[Start of Attachment]

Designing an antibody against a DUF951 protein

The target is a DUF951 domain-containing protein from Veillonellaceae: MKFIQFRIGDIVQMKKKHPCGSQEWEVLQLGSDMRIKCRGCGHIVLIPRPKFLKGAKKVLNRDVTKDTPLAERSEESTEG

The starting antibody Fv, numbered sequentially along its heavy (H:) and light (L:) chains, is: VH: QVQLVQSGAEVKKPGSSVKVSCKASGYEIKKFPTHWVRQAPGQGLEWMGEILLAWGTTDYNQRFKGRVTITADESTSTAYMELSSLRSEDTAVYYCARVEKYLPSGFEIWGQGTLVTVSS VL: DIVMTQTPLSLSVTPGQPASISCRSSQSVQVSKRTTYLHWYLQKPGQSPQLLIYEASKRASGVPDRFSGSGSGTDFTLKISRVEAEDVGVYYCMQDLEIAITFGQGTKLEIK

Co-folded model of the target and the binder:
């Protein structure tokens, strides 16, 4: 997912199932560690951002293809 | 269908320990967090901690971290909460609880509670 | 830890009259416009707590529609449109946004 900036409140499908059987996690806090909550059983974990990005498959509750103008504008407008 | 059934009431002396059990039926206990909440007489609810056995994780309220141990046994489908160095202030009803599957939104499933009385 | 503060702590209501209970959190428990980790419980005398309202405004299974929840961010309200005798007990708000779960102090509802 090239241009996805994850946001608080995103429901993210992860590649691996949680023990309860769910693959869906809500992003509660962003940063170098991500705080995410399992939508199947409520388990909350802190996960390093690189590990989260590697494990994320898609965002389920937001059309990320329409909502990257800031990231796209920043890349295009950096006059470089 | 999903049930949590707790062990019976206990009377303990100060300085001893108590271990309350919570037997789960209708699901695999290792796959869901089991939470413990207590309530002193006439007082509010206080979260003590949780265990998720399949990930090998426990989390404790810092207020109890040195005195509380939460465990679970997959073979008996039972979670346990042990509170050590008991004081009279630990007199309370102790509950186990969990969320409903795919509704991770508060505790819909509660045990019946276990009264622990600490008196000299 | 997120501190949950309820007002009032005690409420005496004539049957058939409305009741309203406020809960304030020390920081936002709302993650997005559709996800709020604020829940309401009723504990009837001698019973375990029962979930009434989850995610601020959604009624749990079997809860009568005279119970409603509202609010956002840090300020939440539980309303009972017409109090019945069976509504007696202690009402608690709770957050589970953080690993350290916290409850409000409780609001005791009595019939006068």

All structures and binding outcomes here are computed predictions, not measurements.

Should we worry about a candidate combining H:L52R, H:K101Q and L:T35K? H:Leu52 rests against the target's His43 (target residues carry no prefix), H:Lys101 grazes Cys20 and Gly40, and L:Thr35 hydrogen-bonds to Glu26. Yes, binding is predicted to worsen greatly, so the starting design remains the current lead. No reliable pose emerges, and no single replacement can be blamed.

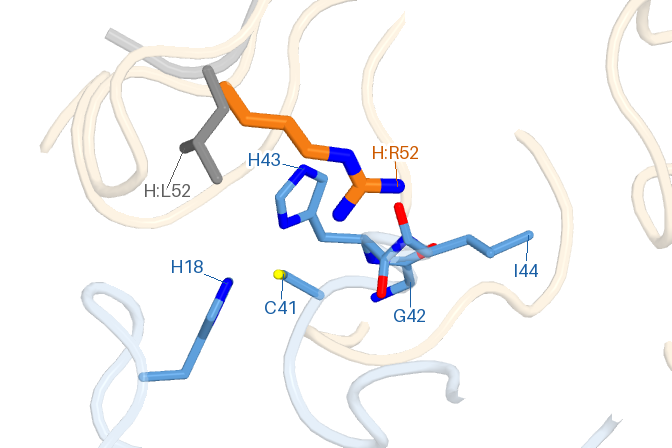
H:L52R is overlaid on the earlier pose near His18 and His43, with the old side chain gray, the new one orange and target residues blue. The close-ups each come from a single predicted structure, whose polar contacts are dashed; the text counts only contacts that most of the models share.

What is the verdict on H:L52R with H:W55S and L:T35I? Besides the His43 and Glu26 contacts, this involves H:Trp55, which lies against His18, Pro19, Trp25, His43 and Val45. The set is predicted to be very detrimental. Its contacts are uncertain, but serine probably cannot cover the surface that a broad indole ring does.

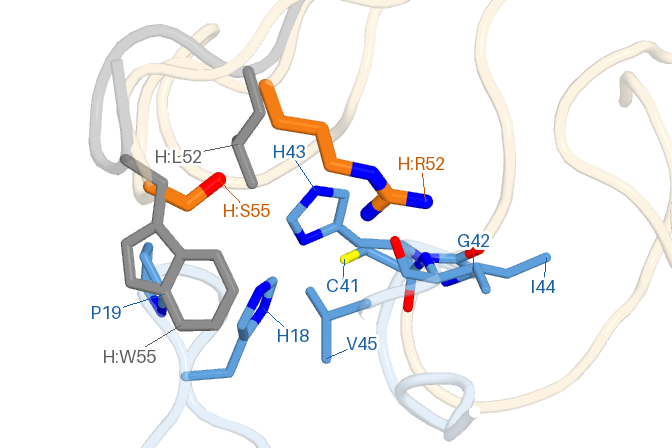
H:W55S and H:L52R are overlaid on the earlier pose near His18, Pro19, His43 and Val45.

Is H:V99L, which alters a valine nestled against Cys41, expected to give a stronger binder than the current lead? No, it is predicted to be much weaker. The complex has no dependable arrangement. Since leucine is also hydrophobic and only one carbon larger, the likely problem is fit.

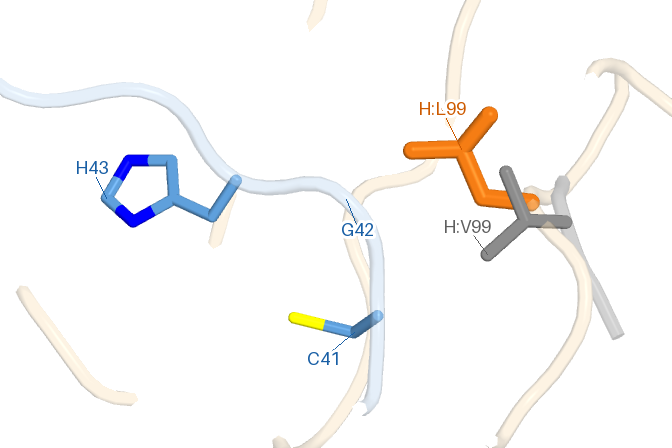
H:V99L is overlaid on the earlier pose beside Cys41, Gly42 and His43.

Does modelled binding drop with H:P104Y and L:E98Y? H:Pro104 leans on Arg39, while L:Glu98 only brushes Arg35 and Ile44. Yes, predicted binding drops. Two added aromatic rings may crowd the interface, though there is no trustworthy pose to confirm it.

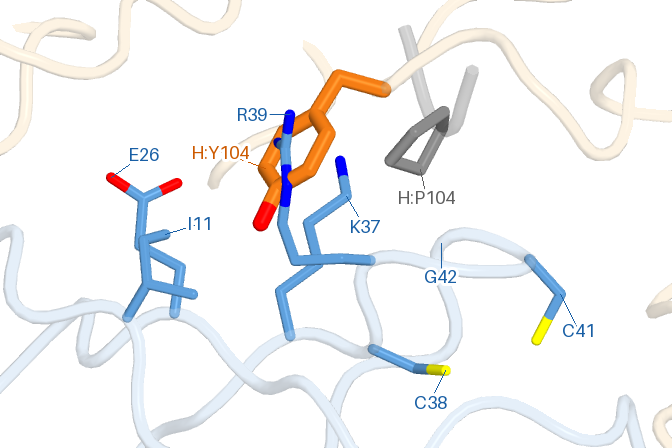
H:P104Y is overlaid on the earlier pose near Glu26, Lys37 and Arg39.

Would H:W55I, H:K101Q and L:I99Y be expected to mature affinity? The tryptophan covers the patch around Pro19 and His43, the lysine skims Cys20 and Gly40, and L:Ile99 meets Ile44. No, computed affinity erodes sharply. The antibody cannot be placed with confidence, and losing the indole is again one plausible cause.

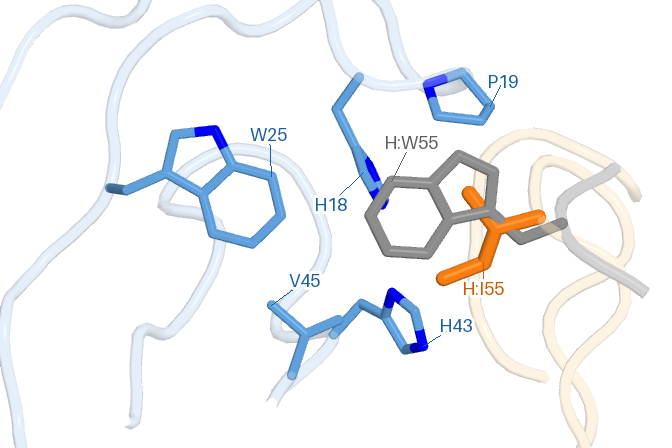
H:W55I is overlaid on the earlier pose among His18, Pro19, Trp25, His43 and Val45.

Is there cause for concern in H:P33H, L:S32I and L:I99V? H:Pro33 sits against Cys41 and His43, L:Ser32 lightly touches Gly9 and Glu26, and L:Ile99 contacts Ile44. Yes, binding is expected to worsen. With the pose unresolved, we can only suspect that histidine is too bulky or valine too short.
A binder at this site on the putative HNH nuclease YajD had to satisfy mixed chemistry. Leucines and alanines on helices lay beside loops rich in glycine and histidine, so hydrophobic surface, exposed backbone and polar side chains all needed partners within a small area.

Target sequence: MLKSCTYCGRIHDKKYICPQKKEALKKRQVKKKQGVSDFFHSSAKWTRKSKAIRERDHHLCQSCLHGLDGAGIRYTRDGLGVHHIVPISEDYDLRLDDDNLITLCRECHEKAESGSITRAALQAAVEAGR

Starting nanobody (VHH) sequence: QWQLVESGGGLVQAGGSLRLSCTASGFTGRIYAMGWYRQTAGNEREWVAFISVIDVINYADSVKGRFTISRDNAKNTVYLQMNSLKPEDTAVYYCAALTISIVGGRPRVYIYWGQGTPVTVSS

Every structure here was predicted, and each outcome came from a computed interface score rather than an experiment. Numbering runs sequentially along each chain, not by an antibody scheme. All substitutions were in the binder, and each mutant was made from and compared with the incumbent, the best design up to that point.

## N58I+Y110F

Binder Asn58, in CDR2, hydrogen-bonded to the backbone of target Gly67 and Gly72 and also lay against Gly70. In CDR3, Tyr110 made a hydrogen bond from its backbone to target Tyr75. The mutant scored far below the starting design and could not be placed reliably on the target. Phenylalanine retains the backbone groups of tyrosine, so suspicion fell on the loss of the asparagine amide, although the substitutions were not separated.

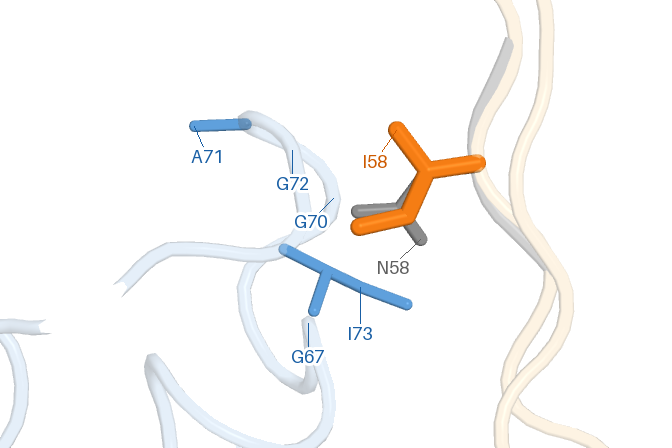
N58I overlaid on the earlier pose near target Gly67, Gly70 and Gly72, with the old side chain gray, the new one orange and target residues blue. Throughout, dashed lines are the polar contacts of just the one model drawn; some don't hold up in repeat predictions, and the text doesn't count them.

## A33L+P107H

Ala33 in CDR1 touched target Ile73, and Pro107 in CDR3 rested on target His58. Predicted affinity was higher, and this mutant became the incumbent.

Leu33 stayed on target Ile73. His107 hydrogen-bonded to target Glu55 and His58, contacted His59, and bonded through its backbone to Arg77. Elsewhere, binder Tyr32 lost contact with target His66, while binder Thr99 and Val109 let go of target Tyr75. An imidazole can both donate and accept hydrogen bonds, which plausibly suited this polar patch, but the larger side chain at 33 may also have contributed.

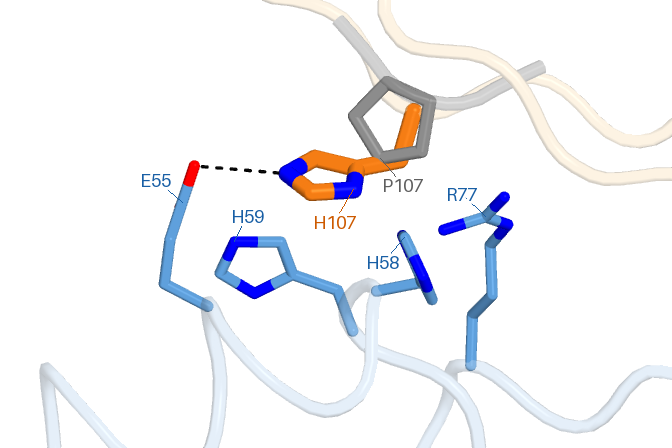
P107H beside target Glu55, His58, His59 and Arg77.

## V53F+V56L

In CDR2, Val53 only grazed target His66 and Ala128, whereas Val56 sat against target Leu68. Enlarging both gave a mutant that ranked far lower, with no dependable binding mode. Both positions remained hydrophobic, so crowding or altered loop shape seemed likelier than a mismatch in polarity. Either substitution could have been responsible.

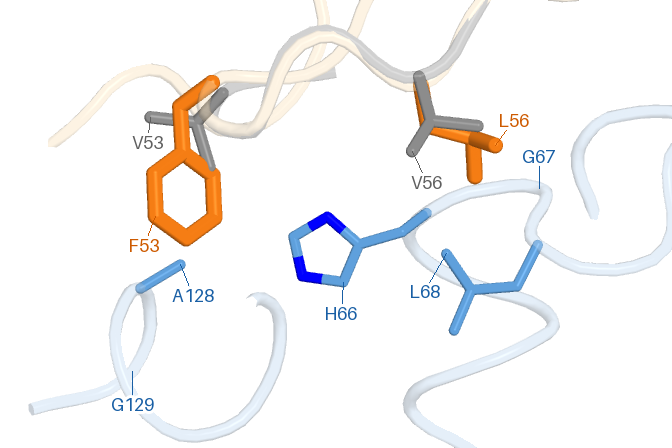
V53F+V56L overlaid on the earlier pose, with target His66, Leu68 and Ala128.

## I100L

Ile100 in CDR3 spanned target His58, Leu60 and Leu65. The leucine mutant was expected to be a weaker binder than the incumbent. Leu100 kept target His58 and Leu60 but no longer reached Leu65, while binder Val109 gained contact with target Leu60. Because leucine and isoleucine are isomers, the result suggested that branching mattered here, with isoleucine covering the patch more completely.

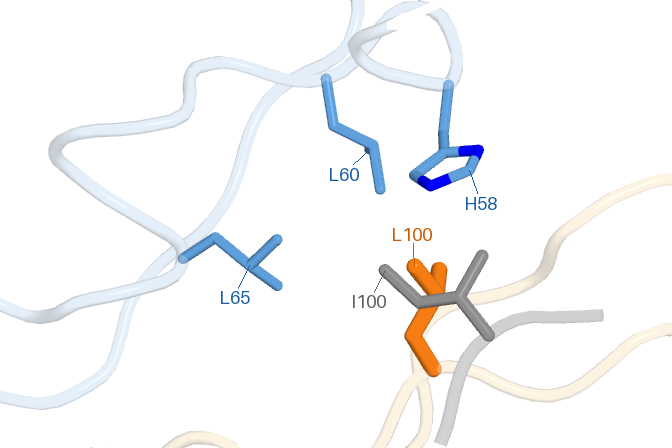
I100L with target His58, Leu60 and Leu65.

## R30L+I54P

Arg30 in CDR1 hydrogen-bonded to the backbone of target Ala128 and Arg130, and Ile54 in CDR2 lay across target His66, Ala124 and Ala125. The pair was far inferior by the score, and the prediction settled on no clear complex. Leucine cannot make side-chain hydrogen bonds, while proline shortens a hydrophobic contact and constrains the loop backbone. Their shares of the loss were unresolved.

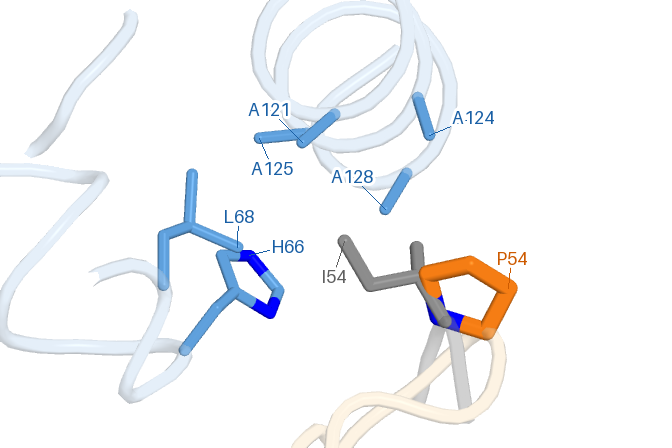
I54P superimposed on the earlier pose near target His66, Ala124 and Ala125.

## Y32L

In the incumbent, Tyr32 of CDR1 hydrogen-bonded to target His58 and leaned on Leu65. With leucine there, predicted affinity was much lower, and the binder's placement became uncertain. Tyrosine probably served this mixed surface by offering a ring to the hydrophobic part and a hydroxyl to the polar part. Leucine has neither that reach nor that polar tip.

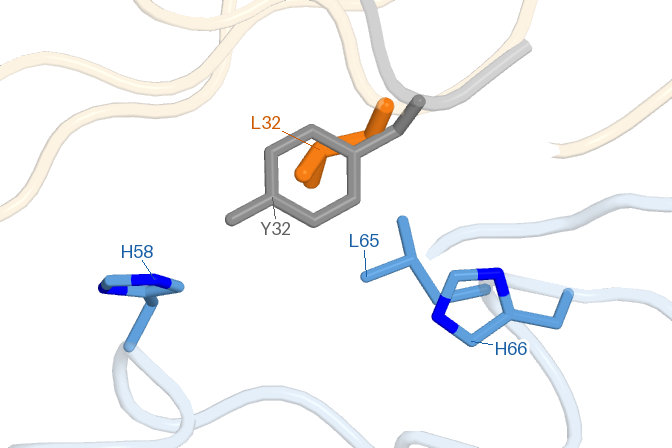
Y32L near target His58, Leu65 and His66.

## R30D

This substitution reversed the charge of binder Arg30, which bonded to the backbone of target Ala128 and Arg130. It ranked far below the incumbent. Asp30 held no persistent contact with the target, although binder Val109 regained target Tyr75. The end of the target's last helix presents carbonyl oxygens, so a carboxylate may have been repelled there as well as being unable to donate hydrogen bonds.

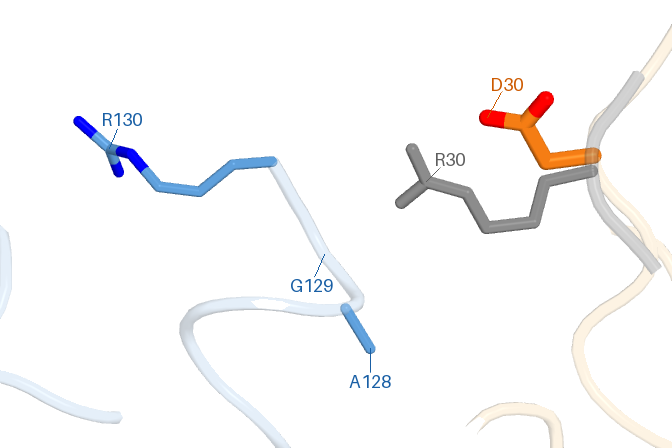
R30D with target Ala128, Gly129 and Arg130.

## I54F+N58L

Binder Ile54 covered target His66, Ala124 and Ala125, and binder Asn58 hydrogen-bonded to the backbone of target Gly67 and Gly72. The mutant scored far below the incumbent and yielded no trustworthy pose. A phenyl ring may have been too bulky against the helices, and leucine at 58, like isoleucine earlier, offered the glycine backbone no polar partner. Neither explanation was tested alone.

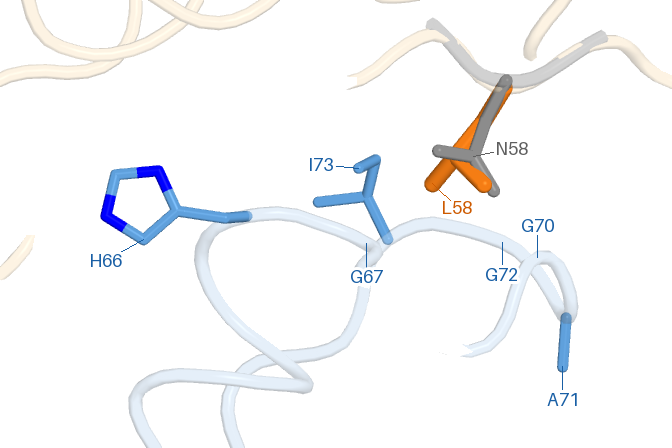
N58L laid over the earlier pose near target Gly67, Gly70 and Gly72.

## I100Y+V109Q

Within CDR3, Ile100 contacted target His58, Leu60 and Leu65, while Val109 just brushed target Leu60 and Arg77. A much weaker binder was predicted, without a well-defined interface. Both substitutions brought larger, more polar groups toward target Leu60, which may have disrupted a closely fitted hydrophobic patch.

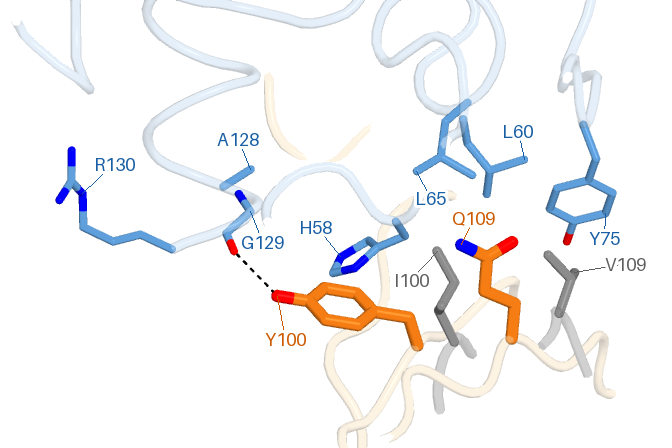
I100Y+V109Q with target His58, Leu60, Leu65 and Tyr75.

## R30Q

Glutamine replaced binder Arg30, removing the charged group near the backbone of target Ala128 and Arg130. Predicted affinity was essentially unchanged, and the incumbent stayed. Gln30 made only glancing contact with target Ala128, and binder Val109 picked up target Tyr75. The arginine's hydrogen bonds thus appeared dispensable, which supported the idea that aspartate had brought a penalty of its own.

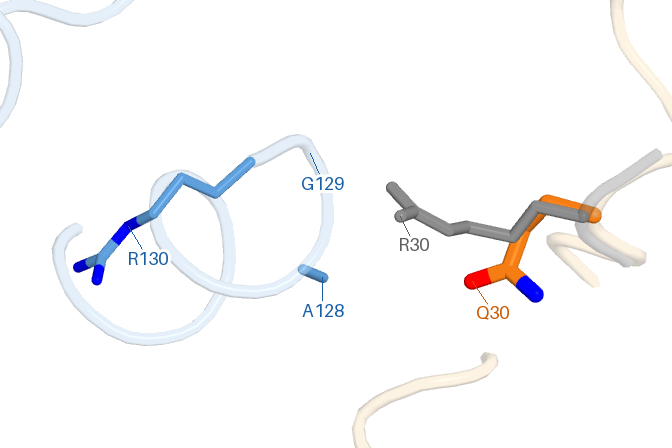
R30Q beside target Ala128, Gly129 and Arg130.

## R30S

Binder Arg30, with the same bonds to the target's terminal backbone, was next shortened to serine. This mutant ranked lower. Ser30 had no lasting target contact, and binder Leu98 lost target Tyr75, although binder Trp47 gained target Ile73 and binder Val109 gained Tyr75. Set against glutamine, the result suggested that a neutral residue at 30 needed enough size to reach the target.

[End of Attachment]

● Your assignment
The lines to retype, exactly and only, run from the first line of the material through the line with "Co-folded model of".

● Solved exercise
Designing an antibody against a DUF951 protein

The target is a DUF951 domain-containing protein from Veillonellaceae: MKFIQFRIGDIVQMKKKHPCGSQEWEVLQLGSDMRIKCRGCGHIVLIPRPKFLKGAKKVLNRDVTKDTPLAERSEESTEG

The starting antibody Fv, numbered sequentially along its heavy (H:) and light (L:) chains, is: VH: QVQLVQSGAEVKKPGSSVKVSCKASGYEIKKFPTHWVRQAPGQGLEWMGEILLAWGTTDYNQRFKGRVTITADESTSTAYMELSSLRSEDTAVYYCARVEKYLPSGFEIWGQGTLVTVSS VL: DIVMTQTPLSLSVTPGQPASISCRSSQSVQVSKRTTYLHWYLQKPGQSPQLLIYEASKRASGVPDRFSGSGSGTDFTLKISRVEAEDVGVYYCMQDLEIAITFGQGTKLEIK

Co-folded model of the target and the binder:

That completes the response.